- _Problem details_
Return each line of the records holding the string "Nocardia".

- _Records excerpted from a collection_
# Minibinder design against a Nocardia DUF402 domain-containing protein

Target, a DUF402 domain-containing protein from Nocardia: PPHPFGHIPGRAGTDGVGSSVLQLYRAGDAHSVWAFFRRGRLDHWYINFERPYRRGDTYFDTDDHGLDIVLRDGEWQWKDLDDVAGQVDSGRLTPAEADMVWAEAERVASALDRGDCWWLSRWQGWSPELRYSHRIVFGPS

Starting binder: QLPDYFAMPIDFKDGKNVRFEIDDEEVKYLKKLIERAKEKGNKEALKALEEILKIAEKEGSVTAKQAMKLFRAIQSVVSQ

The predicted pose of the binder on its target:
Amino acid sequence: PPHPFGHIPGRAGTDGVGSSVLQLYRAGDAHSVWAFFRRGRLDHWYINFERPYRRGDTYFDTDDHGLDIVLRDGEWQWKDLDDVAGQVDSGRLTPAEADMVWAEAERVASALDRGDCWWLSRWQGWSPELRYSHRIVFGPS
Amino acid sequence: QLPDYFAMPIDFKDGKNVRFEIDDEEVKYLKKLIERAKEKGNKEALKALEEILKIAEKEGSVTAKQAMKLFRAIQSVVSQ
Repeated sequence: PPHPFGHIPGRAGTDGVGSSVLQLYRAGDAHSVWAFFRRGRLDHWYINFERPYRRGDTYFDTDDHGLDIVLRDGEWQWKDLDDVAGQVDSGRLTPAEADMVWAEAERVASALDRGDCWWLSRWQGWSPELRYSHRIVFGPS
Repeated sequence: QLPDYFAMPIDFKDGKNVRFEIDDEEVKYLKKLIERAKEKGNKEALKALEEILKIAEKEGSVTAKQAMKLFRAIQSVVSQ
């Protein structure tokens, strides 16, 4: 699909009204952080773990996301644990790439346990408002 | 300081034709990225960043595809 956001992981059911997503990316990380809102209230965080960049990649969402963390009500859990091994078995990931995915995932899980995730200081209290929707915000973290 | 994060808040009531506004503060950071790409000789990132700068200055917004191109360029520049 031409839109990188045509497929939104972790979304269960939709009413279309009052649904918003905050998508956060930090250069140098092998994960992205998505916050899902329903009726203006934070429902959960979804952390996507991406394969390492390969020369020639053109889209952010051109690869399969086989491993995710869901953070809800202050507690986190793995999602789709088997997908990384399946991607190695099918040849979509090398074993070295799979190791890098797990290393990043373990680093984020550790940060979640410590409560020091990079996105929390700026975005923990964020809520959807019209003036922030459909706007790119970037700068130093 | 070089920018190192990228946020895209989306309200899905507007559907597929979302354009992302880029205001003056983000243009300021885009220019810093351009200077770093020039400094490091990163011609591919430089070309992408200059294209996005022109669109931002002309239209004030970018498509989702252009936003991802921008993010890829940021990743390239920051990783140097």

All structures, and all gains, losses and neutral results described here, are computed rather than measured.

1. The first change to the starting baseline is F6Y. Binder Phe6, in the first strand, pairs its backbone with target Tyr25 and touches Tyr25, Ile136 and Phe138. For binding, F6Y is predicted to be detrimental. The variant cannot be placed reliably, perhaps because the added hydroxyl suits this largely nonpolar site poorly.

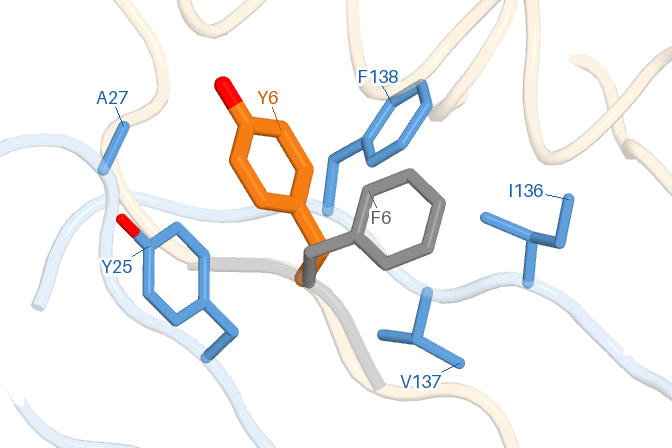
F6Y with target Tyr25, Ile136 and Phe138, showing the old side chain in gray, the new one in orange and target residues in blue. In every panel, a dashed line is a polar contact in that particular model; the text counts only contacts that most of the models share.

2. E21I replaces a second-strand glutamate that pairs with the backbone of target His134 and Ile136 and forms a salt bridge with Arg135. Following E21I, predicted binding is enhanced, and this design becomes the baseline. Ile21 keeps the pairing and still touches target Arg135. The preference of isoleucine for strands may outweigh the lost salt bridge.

- _Answer to the exercise_
# Minibinder design against a Nocardia DUF402 domain-containing protein
Target, a DUF402 domain-containing protein from Nocardia: PPHPFGHIPGRAGTDGVGSSVLQLYRAGDAHSVWAFFRRGRLDHWYINFERPYRRGDTYFDTDDHGLDIVLRDGEWQWKDLDDVAGQVDSGRLTPAEADMVWAEAERVASALDRGDCWWLSRWQGWSPELRYSHRIVFGPS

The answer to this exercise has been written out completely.